Cumbria Crack

Transport for the North calls for more to be done to compensate rail passengers

[T]ransport for the North’s board met today and agreed with the Department for Transport to an initial package to compensate season ticket holders in the areas of the North that have been worst affected by rail disruption.

But board members also called for more to be done to recompense others who have been affected, including regular rail travellers who do not hold season tickets.

Transport for the North recommended that:

  • Season ticket holders in the areas worst affected by extended rail disruption receive compensation equivalent to the cost of four weeks’ worth of travel
  • Season ticket holders in other areas affected since the timetable change on 20th May receive compensation equivalent to the cost of one week’s worth of travel
  • A marketing campaign be funded to promote areas where tourism has been severely affected by rail disruption

The Board asked officers to continue work on proposals to compensate regular rail users who do not hold season tickets.

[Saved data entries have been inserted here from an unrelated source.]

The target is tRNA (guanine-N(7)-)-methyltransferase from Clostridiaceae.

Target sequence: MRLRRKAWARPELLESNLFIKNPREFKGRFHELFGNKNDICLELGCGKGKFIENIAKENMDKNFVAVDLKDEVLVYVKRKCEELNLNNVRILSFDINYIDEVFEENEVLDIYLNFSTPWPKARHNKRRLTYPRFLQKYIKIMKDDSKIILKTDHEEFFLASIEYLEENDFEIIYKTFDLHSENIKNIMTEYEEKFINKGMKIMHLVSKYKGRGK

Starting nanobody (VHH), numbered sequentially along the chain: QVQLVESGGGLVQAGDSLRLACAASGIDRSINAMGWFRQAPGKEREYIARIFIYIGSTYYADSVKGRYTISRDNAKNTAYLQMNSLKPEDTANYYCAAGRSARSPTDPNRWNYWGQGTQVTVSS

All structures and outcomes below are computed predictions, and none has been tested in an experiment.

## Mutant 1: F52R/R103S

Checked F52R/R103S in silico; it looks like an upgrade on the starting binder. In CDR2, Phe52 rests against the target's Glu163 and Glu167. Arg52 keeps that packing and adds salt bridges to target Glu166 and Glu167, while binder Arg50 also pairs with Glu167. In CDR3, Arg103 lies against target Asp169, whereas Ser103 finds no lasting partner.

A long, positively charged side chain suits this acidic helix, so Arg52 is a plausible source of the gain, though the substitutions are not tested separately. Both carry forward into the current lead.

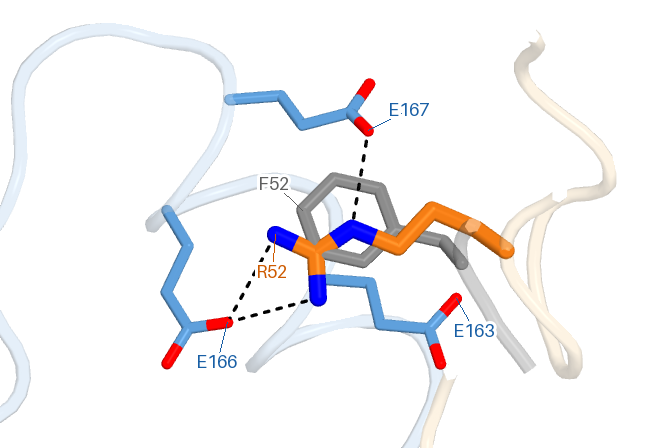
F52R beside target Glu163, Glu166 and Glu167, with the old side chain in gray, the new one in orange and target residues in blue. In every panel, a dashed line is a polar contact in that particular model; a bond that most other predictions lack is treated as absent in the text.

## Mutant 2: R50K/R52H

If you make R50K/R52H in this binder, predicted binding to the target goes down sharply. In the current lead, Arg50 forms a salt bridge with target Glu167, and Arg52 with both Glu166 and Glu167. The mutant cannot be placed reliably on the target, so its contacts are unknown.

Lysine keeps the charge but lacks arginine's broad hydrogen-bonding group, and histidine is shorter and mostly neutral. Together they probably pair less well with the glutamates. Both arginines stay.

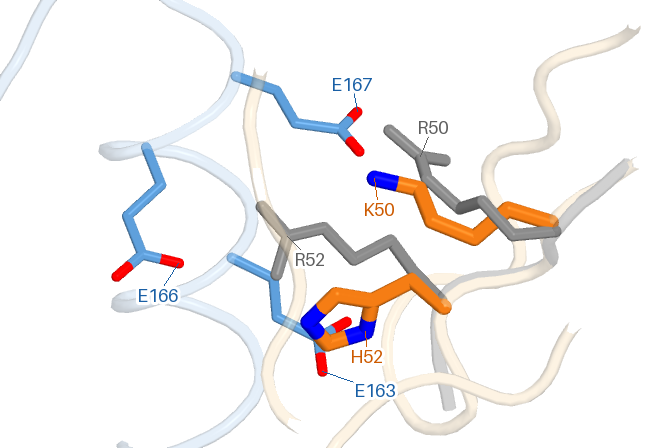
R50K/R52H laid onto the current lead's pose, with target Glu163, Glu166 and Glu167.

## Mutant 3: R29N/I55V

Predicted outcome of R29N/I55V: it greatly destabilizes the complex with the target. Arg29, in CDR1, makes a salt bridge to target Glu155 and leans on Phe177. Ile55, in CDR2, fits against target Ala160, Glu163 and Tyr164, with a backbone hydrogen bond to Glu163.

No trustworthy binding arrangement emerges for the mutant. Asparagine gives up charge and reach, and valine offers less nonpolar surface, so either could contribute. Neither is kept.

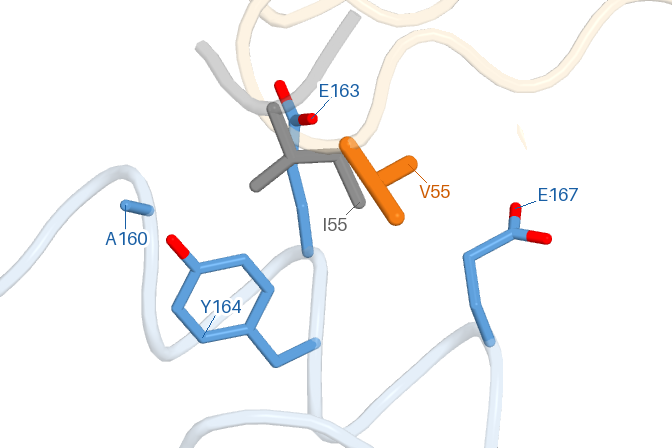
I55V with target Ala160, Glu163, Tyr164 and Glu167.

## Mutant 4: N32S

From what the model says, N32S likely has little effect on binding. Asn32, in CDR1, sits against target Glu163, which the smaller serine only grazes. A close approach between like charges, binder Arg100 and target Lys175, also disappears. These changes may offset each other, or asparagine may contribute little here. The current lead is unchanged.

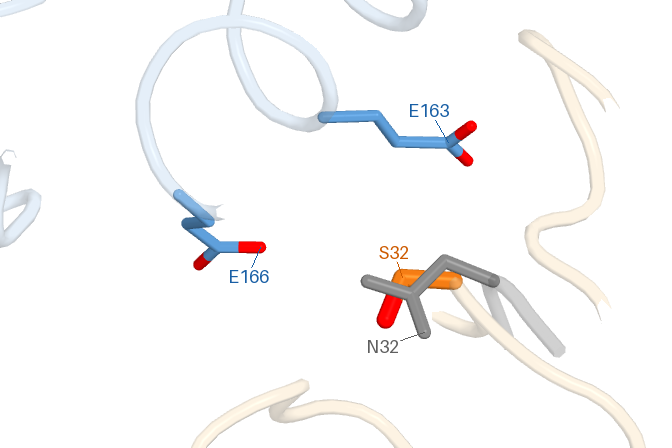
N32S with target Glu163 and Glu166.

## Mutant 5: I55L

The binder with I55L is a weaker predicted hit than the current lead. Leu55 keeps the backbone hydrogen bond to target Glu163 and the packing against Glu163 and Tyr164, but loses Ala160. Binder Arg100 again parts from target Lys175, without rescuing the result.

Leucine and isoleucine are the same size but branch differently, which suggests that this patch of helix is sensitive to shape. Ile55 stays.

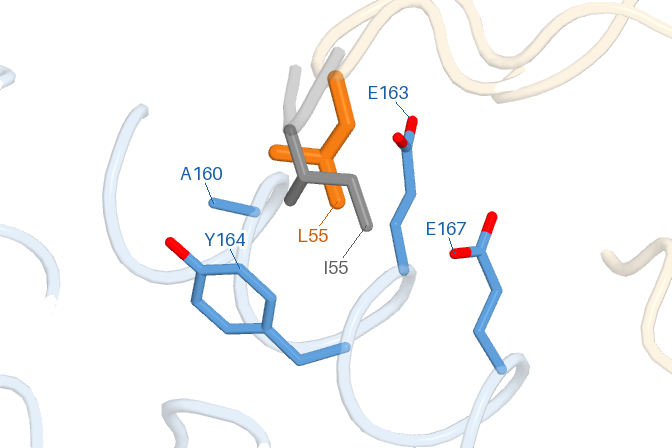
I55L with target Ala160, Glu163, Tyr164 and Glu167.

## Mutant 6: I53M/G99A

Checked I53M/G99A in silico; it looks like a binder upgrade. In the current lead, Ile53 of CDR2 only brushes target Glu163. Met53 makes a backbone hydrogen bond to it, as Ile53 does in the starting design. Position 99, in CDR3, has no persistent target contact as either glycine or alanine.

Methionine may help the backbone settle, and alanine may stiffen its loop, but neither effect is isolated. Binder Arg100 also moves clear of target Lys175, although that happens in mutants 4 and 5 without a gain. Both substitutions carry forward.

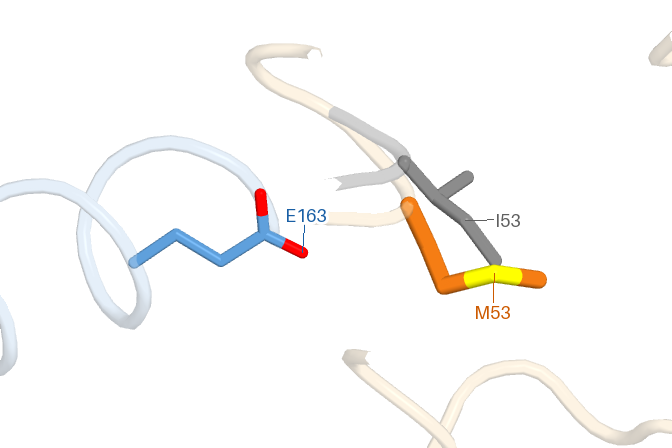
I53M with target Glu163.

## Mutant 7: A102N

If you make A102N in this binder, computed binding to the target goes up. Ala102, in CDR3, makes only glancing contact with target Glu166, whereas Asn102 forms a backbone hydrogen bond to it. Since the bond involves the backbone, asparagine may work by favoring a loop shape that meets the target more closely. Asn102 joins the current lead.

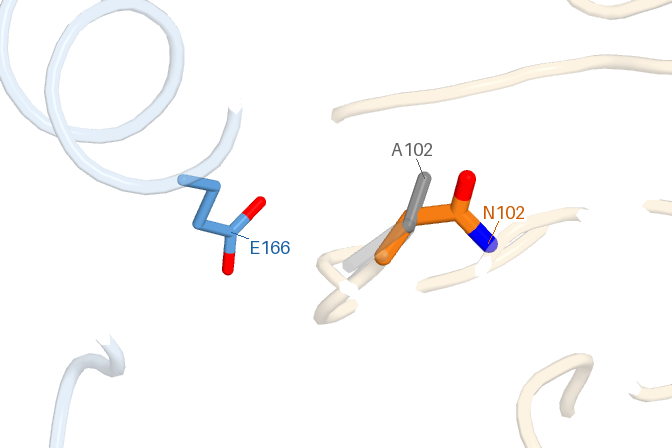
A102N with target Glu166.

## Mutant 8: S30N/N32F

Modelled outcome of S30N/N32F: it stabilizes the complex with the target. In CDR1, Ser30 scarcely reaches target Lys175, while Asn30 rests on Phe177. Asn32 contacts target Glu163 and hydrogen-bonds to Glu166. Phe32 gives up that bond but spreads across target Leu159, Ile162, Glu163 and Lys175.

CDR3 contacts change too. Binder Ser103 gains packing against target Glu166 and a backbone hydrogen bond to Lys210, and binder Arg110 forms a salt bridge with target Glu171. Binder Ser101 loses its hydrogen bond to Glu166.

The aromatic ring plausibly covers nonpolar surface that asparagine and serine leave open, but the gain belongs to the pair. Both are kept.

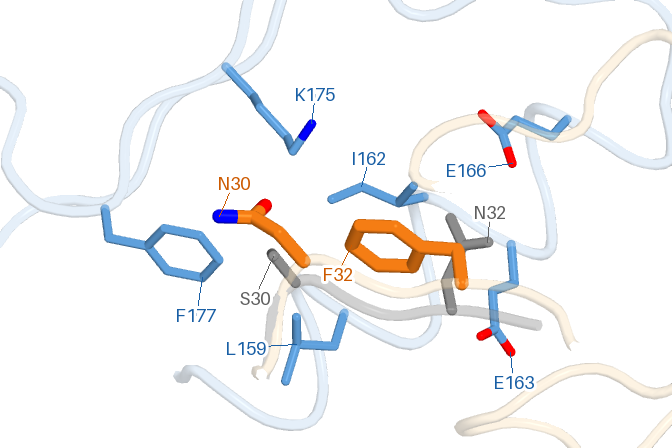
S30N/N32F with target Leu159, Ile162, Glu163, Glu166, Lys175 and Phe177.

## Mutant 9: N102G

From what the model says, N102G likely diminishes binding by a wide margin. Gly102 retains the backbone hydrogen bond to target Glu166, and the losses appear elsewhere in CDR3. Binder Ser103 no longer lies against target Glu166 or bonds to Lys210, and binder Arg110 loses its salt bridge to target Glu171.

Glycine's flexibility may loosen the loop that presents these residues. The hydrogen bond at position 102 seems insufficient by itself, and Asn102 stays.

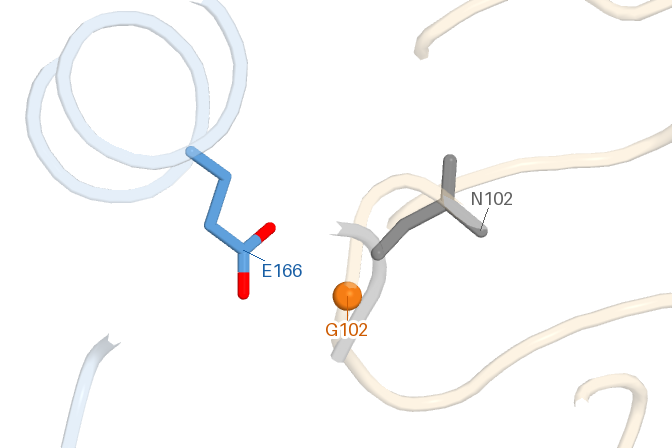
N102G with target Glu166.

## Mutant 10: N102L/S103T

Travellers on Northern services on routes in Lancashire, Cumbria and Greater Manchester have suffered disruption over a long period of time due to delays to improve the line between Manchester and Blackpool and many cancellations and delays following the implementation of a new timetable on 20 May. Weekly, monthly and annual season ticket holders who held tickets for the period affected will receive a refund equivalent to the cost of four weeks’ travel.

Season ticket holders on both Northern and TransPennine Express services on the worst affected routes elsewhere in the North who have suffered disruption since the introduction of the new May timetable will receive a refund equivalent to a week’s worth of travel.

The package agreed at today’s meeting will also include a marketing campaign to promote tourist hotspots such as the Lake District and Blackpool which have been adversely affected by the rail disruption.

It is expected that the agreed compensation scheme will be implemented rapidly, following agreement from the Rail North Partnership, and will be delivered directly by the train operating companies. This compensation is on top of the pre-existing delay repay scheme and will also apply to season ticket holders who hold multi-modal travel tickets. Further details will be released by the Train Operating Companies.

John Cridland, Chairman of Transport for the North, said, “We know that the past few months have been very frustrating for many northerners, with those who regularly travel by train being heavily affected. The Transport for the North board has been pressing the rail industry to adequately compensate those who have suffered the most. I’m delighted that we are now able to start doing this but there is still more work to be done.

“Compensation for season ticket holders will be administered directly by the train operating companies, with Northern and TransPennine Express due to announce details of how people can claim very soon.”

Other items discussed at the Transport for the North Board meeting, which was held in public at Manchester Town Hall, included the findings of the public consultation into the draft Strategic Transport Plan, the terms of reference for the Joint Review into the Rail North Partnership and the appointment of Transport for the North vice-chairs. Cllr Ian Gillies of City of York Council and Cllr Samantha Dixon of Cheshire West and Chester Council were elected vice-chairs of Transport for the North.

The Review into the Rail North Partnership, which is being co-chaired by Cllr Judith Blake of Leeds City Council and Minister of State for Transport Jo Johnson MP, will be discussed at the next Transport for the North board meeting in September.